Do note however, that as long as this filter is in effect, the device status in ZCC for Assignment Status will remain as "Pending" for devices rather than move to "Not Effective"
#4 - PatchMagenment and the PatchScanAuditLog table
Patch Management Customers should take care to limit the size of the PatchScanAuditLog table.  The sole purpose of this table is for the “Dashboard” report in the ZCC.  It is recommended to not retain the data any longer than 90 days unless absolutely necessary.  Consider retaining for only 30 days or less on systems experiencing database performance constraints.   ZCM 11.x allows the retention period to be configured via the ZCC and the servers will automatically control the growth of this table. 
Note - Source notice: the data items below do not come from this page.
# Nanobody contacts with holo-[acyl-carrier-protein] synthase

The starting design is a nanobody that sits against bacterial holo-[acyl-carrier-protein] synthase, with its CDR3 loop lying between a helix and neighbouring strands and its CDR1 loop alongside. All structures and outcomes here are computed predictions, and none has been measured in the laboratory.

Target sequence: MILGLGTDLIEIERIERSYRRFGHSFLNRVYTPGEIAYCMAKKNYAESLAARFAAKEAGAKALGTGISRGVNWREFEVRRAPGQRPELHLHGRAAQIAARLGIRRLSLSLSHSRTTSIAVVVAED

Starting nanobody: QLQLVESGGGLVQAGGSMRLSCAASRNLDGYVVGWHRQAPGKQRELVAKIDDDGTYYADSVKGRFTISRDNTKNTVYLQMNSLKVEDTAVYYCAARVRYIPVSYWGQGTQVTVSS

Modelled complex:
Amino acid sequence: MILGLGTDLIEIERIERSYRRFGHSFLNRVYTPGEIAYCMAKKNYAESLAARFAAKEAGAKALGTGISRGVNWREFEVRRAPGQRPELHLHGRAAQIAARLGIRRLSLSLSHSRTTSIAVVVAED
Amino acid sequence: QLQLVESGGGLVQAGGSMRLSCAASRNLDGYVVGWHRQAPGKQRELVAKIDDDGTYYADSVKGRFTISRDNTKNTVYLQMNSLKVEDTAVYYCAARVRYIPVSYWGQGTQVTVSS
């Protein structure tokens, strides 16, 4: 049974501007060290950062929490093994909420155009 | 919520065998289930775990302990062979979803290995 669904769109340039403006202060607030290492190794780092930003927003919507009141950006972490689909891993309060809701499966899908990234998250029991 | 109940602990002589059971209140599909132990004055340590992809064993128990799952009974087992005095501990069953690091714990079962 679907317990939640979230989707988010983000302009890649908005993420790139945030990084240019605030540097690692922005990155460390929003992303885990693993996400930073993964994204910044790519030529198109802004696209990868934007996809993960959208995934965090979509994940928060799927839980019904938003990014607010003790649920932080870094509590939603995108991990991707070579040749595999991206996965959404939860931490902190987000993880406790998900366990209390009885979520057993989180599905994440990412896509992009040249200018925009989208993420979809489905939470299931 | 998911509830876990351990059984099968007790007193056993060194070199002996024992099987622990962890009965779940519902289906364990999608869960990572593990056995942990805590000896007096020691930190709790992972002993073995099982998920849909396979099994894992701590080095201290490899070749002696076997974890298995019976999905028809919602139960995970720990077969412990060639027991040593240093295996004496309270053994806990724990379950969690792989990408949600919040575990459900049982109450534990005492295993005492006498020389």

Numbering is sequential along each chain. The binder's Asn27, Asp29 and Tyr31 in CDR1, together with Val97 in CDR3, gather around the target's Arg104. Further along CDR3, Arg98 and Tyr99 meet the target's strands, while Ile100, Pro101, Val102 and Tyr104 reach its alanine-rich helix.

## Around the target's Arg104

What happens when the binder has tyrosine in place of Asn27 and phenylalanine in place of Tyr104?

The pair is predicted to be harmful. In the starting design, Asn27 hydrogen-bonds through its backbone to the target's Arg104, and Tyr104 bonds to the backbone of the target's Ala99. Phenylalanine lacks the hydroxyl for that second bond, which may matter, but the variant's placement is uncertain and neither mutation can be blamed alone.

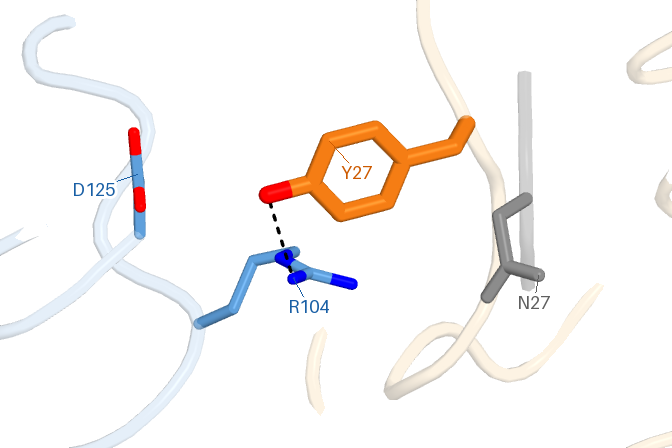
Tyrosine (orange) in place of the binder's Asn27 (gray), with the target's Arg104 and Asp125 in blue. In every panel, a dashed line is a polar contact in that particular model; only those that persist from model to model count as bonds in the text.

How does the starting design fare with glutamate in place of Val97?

(ZCC > Configuration > Patch Management > Dashboard and Trending > Days to Store Data in Database.)
ZCM 10.3.x and earlier required the following SQL script to be run on a regular basis to limit the data retention in the PatchScanAuditLog table to 90 days:
delete from PATCHSCANAUDITLOG where createddate < CONVERT(VARCHAR(30), dateadd(d,-90,getDate()), 101)
(Hint: Along with limiting the retention history for patches, set the Dashboard Trending report to run during the off hours to avoid it potentially regenerating itself during a busy period of the day.)
#5 - Excessive Growth of Inventory Tables due to "Null Record Changes" as well as Historical Data.
The growth of the ZCM inventory tables can also cause unecessary growth.  The NC_CompChanges table in particular may have grown very large due to ZCM incorrectly recording changes to a devices inventory when no change occurs.  TID 7004915 - ZENworks Database grows rapidly due to NC_CompChanges table contains some SQL scripts that can reduce the size if faulty change records exist.  The NC_CompChanges table and index should be rebuilt if it had experienced excessive growth.
Also prior to ZCM 11.2 there was not any way to remove historical inventory data.  This could be of particular concern to ZAM customers who monitor process usage, since process usage can consume a significant amount of database resources.  Section 2.4.3 of the “Assset Inventory Reference Guide” details how to perform this in ZCM 11.2  Again, Rebuilding the related tables and indexes is recommended after a major pruning of historical inventory data.
#6 - Bundles containing an excessive number of individual pieces of content
Bundles with an excessive number of individual pieces of content may cause both database overhead and slow bundle delivery.  Depending on how it is configured, a bundle that delivers a large number of files may store each of them individually with separate entries in the ZCM database or it may store all the files as a single package with a single entry in the database.  When stored as a single package, there is reduced database overhead and the time to deliver the files to a manage device tends to be much lower.  MSI bundle install actions starting with ZCM 11.1, will store all of the related files as a single piece of content.  ZCM 11.1 also allows for the “Install Directory” action to optionally upload the directory as a single piece of content.  Rebuilding old bundles that contain a very large number of individual pieces of content so that they only contain a few pieces of content may help lower database overhead for a host of functions ranging from bundle installs to content synchronization.  The following SQL query will generate a list in descending order containing the number of pieces of content for each bundle by GUID.
SELECT containingobjectuid, count(*) FROM zlinkedobject WHERE containingobjectuid IN (SELECT zuid FROM zbundle) group by containingobjectuid order by count(*) desc
Use “zman ogn” for the GUIDs returned in the query above to get the name of the bundles with excessive content to see if it can be recreated so that it has less overhead.